#### Entries shown:
[Start of Attachment]

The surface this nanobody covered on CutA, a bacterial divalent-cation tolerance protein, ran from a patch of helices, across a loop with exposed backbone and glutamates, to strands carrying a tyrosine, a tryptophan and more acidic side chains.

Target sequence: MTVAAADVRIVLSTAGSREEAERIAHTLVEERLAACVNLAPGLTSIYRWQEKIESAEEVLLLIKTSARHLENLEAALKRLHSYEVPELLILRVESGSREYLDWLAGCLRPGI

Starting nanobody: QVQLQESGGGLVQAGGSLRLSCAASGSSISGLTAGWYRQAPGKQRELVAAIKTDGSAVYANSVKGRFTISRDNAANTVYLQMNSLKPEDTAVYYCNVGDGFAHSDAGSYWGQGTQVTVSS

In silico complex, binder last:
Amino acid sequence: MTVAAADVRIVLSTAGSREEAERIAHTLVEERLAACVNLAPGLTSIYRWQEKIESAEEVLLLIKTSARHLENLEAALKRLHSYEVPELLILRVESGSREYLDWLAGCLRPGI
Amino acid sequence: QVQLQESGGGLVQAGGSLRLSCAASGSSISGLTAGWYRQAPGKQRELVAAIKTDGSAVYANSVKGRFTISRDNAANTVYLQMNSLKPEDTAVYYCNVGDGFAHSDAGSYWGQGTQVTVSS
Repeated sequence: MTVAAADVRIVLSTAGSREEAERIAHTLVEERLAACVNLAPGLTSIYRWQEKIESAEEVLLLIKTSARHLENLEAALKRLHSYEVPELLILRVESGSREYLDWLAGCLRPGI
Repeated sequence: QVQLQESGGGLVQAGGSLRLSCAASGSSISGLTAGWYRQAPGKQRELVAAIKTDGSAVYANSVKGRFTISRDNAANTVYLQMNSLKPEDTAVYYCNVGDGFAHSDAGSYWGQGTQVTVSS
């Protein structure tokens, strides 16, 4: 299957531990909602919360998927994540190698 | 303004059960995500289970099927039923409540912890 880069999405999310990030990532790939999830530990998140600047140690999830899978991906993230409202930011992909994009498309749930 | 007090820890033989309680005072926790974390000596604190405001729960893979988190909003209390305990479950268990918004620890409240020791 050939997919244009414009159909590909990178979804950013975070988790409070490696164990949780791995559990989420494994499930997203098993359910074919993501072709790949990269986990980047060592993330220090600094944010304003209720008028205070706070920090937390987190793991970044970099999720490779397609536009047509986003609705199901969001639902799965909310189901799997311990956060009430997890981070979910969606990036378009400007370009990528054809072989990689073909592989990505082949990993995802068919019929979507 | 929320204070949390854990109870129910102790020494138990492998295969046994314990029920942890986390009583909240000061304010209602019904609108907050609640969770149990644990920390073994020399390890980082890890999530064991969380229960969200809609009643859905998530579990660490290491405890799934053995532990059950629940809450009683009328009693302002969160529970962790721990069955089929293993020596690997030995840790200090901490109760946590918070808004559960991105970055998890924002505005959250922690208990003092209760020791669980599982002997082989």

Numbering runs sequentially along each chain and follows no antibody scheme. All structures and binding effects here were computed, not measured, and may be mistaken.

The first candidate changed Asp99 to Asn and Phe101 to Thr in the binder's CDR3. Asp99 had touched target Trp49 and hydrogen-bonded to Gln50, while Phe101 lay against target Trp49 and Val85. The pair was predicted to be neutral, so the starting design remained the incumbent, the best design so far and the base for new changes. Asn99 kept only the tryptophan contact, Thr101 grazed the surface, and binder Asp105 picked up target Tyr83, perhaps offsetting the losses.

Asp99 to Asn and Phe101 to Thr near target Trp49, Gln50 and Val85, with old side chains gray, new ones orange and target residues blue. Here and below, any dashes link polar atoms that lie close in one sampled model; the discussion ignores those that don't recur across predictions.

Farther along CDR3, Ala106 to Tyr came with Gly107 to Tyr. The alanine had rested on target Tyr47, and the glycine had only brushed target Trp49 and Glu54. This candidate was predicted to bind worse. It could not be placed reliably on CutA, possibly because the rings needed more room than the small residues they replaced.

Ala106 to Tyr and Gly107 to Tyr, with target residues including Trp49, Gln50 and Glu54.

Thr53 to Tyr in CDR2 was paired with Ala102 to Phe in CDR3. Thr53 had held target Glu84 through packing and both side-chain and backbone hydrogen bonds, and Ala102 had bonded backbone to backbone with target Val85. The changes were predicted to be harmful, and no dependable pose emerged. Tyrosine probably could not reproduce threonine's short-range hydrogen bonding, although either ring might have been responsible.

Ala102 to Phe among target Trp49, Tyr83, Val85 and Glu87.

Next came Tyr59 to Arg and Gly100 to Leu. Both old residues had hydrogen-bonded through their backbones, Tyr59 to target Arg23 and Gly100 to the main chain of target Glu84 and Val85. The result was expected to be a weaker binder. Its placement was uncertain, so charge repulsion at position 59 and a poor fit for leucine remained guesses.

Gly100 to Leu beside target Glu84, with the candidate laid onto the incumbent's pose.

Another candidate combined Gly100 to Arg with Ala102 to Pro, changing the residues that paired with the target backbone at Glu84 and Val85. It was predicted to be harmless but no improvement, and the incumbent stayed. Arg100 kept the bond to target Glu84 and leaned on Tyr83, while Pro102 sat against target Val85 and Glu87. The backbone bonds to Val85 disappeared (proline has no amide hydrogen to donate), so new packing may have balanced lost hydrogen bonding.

[End of Attachment]

#### Problem details:
The answer must be every line of the data that holds the word "came".

#### Solution to this problem:
Farther along CDR3, Ala106 to Tyr came with Gly107 to Tyr. The alanine had rested on target Tyr47, and the glycine had only brushed target Trp49 and Glu54. This candidate was predicted to bind worse. It could not be placed reliably on CutA, possibly because the rings needed more room than the small residues they replaced.
Next came Tyr59 to Arg and Gly100 to Leu. Both old residues had hydrogen-bonded through their backbones, Tyr59 to target Arg23 and Gly100 to the main chain of target Glu84 and Val85. The result was expected to be a weaker binder. Its placement was uncertain, so charge repulsion at position 59 and a poor fit for leucine remained guesses.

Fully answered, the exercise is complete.